Our study is the first to combine two predictors, sleep and stress, regarding BDNF levels. Moreover, we were able to further disentangle the intricate relationship between sleep and stress. This is important since stress-related mood disorders are characterized by multifactorial features and often appear in comorbidity with sleep disorders. Additional strength is that we did not simply compare patients and controls by diagnosis but investigated insomnia severity in all subjects. Emphasized by the fact that consideration of diagnosis as covariating factor did not affect our main results; the possibility that our findings are biased by diagnosis is ruled out. Therefore we are able to make statements about the consequences of insomnia in general rather than related to a specific clinical diagnosis. This is important with regard to underlying mechanisms independent of a diagnosis. In sleep healthy subjects we noted a strong association between stress and serum BDNF levels. This could indicate that in these subjects stress results in decreased BDNF levels, while this association was diminished in sleep disturbed subjects. A reasonable argument could be that chronic sleep loss, probably caused by stress, is associated with reduced circulating serum BDNF in general, as well as an impaired stress adaptation system.

This study has also some limitations. First, there could be various other biological factors influencing BDNF levels, which were not analyzed in this study such as physical activity [42], alterations in neurotransmitter and hormone production and function, cytokines [43], as well as genetic and epigenetic mechanisms [44], [45]. Second, in this study only total serum BDNF was investigated, neglecting the individual isoforms pro- and mature BDNF. Both isoforms are considered to transmit important, opposing cellular effects via their appropriate receptors p75 neurotrophin receptor (p75NTR) and tropomyosin-related tyrosine kinase receptor B (TrkB). Recently, Yoshida and coworkers could demonstrate the measurement of pro- and mature BDNF from human serum of healthy subjects for the first time [46]. Therefore, it would be beneficial to especially quantify individual levels of pro- and mature BDNF to reveal if reduced levels of total serum BDNF are driven by an imbalance of either pro- or mature BDNF, which was already shown for patients suffering from major depression [47]. Subsequent studies should, next to total levels of peripheral BDNF, focus on individual isoforms, since they could unfold complementary information regarding a decrease or increase of BDNF protein and the corresponding biological mechanisms.

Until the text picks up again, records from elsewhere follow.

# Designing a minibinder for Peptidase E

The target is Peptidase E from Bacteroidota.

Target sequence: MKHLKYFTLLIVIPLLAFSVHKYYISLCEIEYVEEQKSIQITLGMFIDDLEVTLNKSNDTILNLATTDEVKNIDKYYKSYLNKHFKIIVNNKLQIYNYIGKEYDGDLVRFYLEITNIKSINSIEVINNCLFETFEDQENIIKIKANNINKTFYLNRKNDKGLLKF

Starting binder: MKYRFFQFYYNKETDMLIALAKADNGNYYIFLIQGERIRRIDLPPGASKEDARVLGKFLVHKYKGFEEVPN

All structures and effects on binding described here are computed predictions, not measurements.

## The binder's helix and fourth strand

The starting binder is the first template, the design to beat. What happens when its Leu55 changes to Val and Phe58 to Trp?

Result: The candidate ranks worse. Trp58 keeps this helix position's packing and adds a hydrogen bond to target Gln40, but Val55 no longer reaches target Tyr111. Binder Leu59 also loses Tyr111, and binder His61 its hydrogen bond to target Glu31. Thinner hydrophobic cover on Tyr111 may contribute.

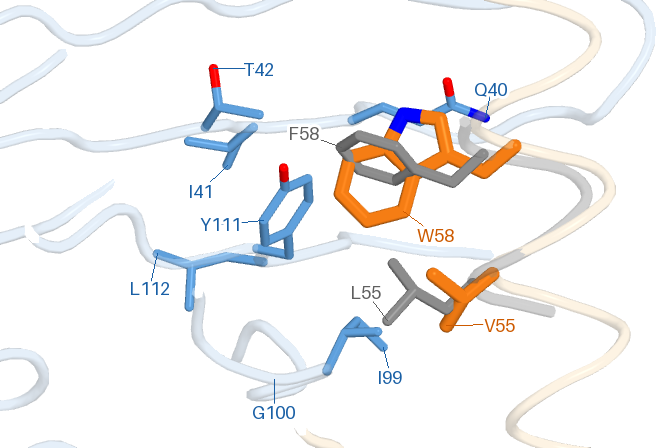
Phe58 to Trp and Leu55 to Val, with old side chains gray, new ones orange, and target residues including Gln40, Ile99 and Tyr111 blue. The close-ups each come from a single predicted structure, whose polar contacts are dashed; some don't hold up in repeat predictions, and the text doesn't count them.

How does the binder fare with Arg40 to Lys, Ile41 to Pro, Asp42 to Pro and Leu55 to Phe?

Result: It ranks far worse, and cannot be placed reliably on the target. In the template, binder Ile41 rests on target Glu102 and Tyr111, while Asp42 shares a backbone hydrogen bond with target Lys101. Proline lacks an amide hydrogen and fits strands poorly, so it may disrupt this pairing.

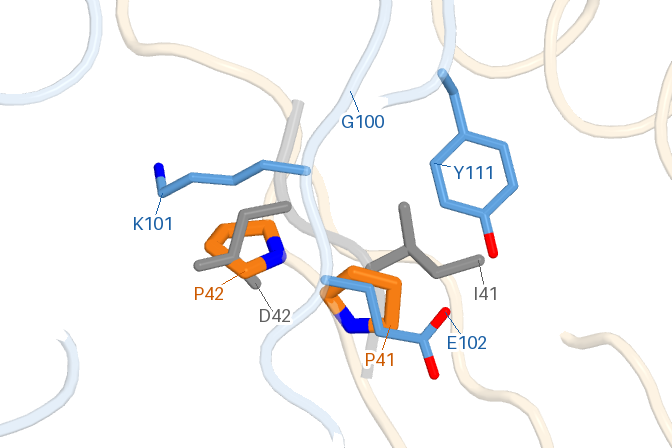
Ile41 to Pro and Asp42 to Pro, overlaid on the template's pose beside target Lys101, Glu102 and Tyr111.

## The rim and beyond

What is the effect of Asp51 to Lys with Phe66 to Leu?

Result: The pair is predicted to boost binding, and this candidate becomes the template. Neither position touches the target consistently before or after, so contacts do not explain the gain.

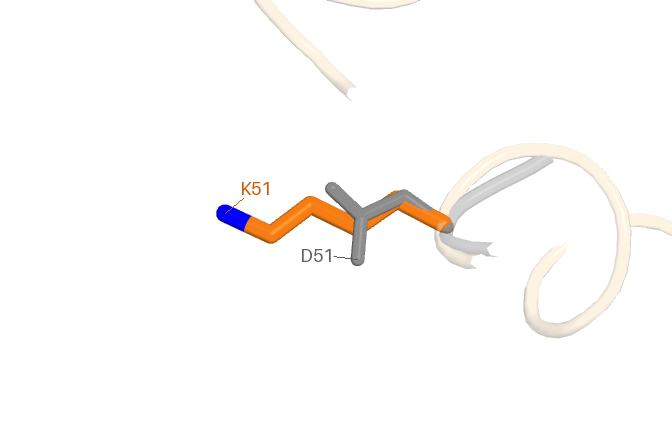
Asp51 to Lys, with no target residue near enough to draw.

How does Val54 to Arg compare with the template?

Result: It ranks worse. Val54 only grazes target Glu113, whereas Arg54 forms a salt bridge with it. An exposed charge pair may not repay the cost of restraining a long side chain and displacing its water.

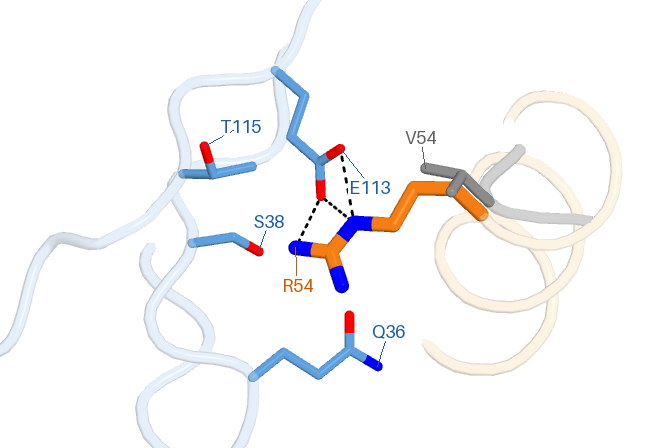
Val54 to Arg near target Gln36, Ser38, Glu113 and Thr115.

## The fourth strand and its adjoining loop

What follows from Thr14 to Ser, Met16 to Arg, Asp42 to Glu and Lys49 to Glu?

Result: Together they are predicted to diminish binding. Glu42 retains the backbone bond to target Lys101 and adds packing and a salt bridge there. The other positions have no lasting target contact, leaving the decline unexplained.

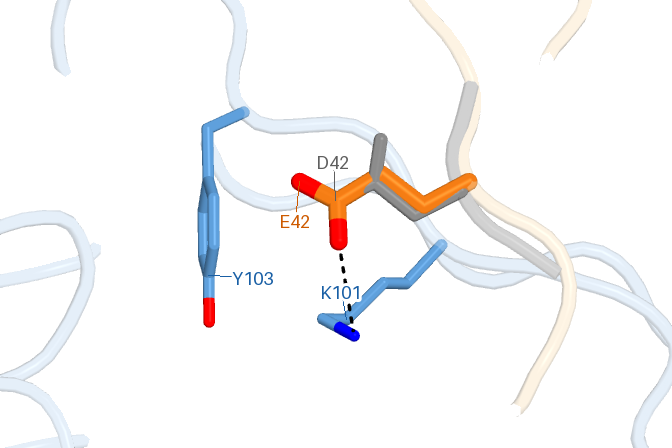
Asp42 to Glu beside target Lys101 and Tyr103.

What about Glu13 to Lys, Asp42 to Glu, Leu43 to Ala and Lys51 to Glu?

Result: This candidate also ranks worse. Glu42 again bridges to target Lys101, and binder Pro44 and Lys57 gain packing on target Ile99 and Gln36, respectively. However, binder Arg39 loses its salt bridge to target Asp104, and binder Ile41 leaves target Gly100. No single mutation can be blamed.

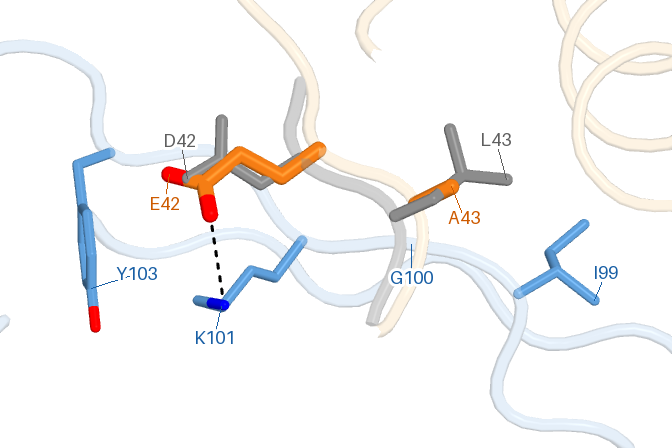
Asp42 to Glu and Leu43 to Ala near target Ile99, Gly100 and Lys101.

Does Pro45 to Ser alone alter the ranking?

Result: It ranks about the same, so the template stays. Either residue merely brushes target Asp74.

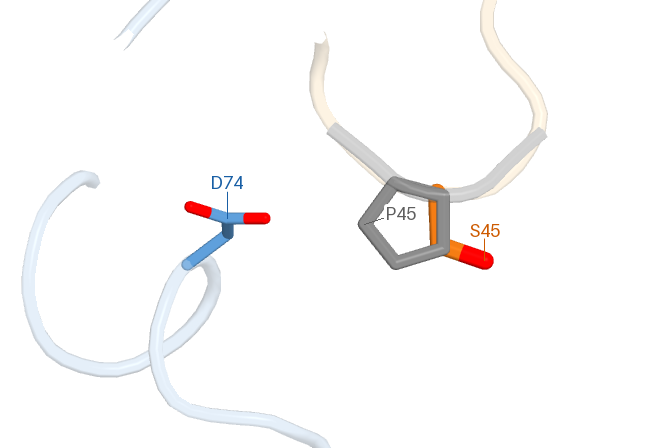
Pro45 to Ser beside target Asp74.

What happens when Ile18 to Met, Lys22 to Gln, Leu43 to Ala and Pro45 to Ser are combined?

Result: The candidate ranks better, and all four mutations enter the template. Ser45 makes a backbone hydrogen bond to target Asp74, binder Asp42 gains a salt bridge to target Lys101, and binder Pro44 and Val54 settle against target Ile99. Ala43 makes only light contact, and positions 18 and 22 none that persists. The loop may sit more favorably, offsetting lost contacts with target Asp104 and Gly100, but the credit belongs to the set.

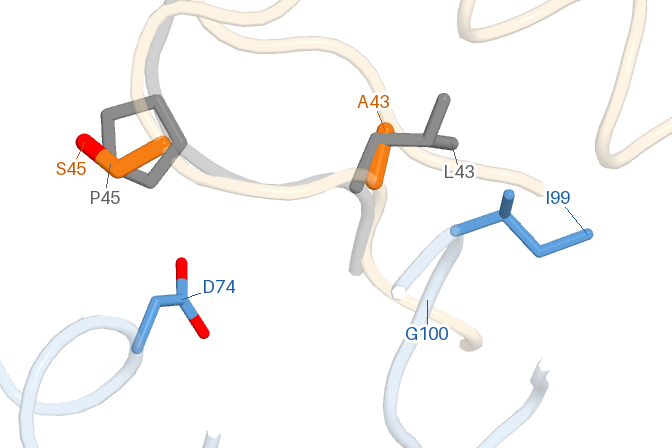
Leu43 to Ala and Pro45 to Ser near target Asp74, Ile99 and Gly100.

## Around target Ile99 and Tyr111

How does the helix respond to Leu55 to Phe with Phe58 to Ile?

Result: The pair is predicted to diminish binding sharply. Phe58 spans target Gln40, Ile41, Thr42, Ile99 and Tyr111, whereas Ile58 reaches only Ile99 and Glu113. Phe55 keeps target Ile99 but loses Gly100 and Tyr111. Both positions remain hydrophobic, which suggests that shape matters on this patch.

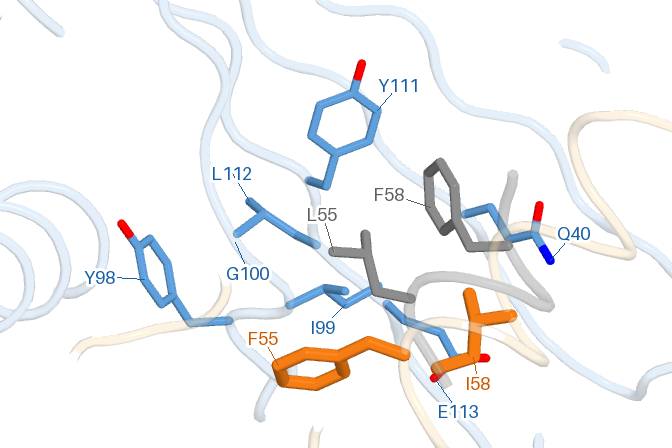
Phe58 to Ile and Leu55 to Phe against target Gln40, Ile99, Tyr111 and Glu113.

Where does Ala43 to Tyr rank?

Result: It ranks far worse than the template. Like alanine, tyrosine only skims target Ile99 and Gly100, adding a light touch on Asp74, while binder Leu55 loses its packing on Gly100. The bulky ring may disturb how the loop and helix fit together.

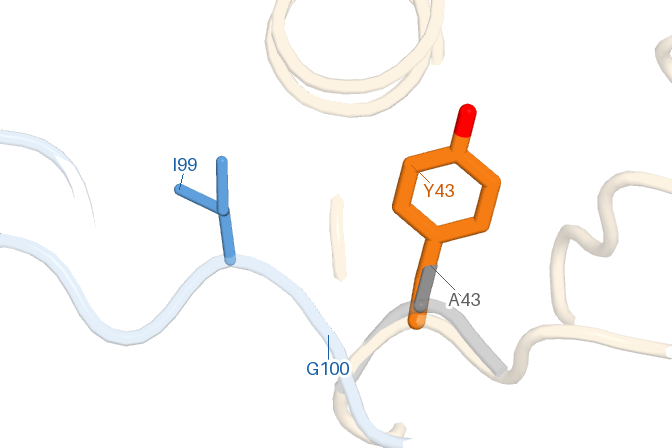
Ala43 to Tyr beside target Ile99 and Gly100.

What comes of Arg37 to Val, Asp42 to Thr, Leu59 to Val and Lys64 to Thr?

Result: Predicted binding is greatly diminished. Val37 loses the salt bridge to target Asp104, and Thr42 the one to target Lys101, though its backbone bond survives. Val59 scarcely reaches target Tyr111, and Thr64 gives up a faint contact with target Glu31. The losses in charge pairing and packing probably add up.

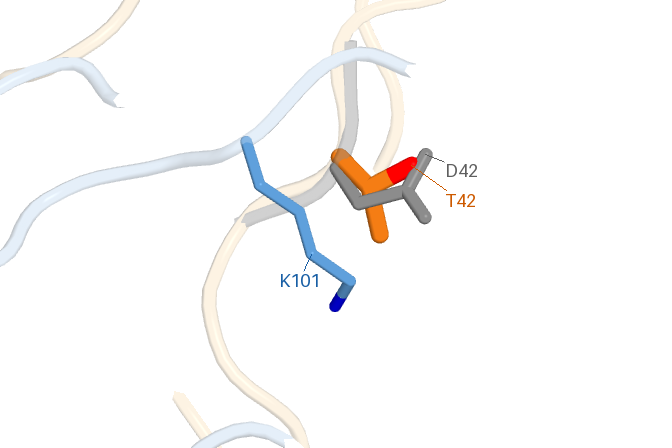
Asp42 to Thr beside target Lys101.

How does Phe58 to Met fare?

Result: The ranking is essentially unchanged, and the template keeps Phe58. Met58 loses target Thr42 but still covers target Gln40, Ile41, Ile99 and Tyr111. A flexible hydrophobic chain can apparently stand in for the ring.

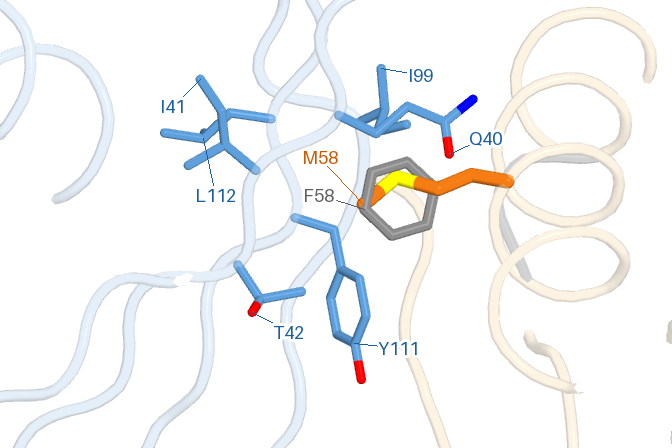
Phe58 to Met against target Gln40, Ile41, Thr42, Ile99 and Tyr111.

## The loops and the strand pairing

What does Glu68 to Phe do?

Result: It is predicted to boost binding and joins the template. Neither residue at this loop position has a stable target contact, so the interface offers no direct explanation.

Third, further studies should examine other biological correlates of sleep impairment, difficulties in stress coping and elevated stress perception. Fourth, studies on patients with specific sleep-related disorders, especially primary insomnia, or with experimentally induced sleep restriction have to be conducted to generalize these results. Therefore, we suggest that future studies should investigate – next to subjective psychological stress ratings – objective endocrine stress parameters, such as cortisol and a greater sample size should be aspired. Fifth, there might be additional cofactors that were not assessed, such as co-morbidly existing somatic, e.g. pain perception, psychiatric disorders and related impairment of cognition [48] or nutritional intake.

Conclusions

To the best of our knowledge, this is the first study to show that stress experience and subjective sleep perception interact with each other and affect BDNF levels. We suggest that this interplay is involved in the pathology of stress-associated mental disorders. We add new weight to our previous suggestion [20] to seriously consider the assessment of sleep when analyzing BDNF as a marker in stress-related mood disorders, since several studies have found decreased levels of serum BDNF in various stress-related mental disorders, such as depression [14], [49], posttraumatic stress disorder [50] and burnout syndrome [46], all of which are associated with sleep-related problems. The underlying biological mechanisms, e.g. involvement of the stress hormone system, have to be elucidated in future studies.